I sat there feeling vulnerable, exposed and helpless. Judge Rubinstein was far away.
One after another the men got on, glancing in my direction, then moving past. Not one of them stopped. Not a single one directed a word to me.
I exhaled.
With each stop, the bus grew more and more crowded, until the entire front section was almost completely filled, except for the double seat facing me, which remained empty. I felt a twinge of regret that my presence was preventing it from being used. In fact, if someone had asked me politely to move, I would probably have even agreed.
But no one did. In fact, no one said a word, or bothered me in any way. It was almost like being on a normal public bus, I thought, the kind I was used to taking every day.
Anxious to be done with my experiment and conscious that at any point in my journey the story could take a dangerous or unpleasant turn, I felt a sense of relief as we neared my final stop.
When I exited, I suddenly remembered the words that had been shouted at me so many years before: “There are laws in this country!” I smiled, thinking: There certainly are. While far from perfect, perhaps the decision of our Supreme Court justices clarifying the basic rules of conduct on public buses to all the citizens of Israel has done its work in helping us to all breathe easier as we board our public buses. Perhaps this is what a modest victory looks like for all sides.
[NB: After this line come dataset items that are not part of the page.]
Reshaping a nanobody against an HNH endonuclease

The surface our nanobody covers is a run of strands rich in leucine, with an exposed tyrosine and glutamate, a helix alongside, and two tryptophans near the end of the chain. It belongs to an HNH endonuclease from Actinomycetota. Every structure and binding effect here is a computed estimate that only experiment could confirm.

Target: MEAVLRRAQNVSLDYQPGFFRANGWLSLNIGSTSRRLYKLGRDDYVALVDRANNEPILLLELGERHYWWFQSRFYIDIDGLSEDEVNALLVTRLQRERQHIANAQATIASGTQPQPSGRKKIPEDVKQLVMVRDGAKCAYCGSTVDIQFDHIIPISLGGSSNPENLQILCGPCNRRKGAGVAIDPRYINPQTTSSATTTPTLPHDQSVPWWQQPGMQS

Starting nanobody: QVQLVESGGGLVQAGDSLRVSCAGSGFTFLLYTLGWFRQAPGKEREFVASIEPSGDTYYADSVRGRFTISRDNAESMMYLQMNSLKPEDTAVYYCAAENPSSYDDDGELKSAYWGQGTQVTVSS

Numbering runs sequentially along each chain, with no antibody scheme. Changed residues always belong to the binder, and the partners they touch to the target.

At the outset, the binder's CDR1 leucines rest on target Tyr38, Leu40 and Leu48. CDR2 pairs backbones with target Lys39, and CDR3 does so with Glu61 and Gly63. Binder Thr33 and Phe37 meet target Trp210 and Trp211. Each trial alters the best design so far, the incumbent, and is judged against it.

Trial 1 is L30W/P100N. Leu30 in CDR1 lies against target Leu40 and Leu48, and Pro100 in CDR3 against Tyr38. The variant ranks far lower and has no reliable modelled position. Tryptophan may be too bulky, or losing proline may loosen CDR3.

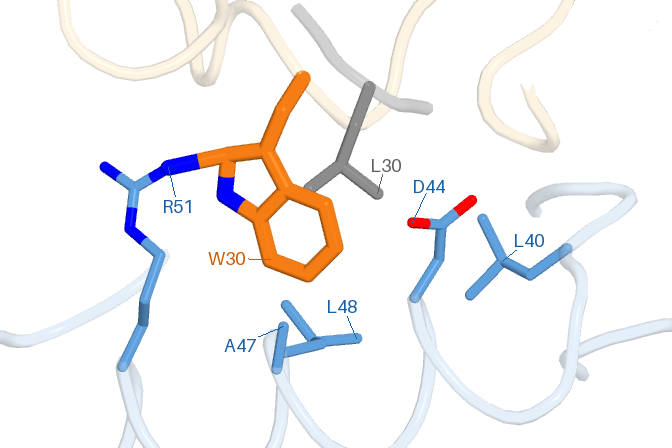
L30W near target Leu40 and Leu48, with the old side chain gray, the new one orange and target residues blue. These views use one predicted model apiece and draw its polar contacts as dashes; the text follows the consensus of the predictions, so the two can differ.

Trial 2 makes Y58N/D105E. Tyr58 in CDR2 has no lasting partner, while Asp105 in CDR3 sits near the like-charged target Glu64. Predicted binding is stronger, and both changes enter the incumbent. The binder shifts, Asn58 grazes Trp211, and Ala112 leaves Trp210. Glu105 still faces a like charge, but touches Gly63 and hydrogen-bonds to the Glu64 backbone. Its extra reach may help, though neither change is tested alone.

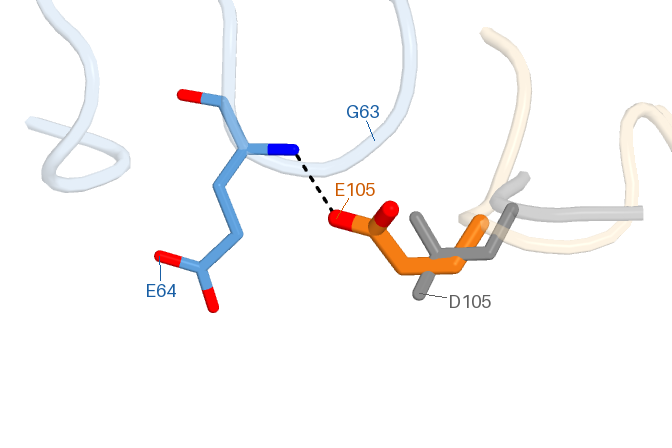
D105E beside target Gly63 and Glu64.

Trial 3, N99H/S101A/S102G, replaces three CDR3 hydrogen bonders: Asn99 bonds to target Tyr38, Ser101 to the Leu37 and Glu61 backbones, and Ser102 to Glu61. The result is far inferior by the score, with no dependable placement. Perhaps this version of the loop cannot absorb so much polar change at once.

On the way back home, I watched a 40 bus pull up to a crowded stop in Geula, all the men exiting from the front doors, all the women from the back, only to mingle and brush against each other in the crowded streets.
And later that day when I switched on my computer, I read about new immigrant Rachel Weinstein’s recent harassment by a hysterical female passenger on a Beit Shemesh bus and the unfortunate experience of a woman on a No. 56 bus who had to ask for the driver’s protection, only to be told by him (and later, by an Egged spokesman) that it was forbidden for drivers to interfere.
The journey isn’t over, but we are certainly further along.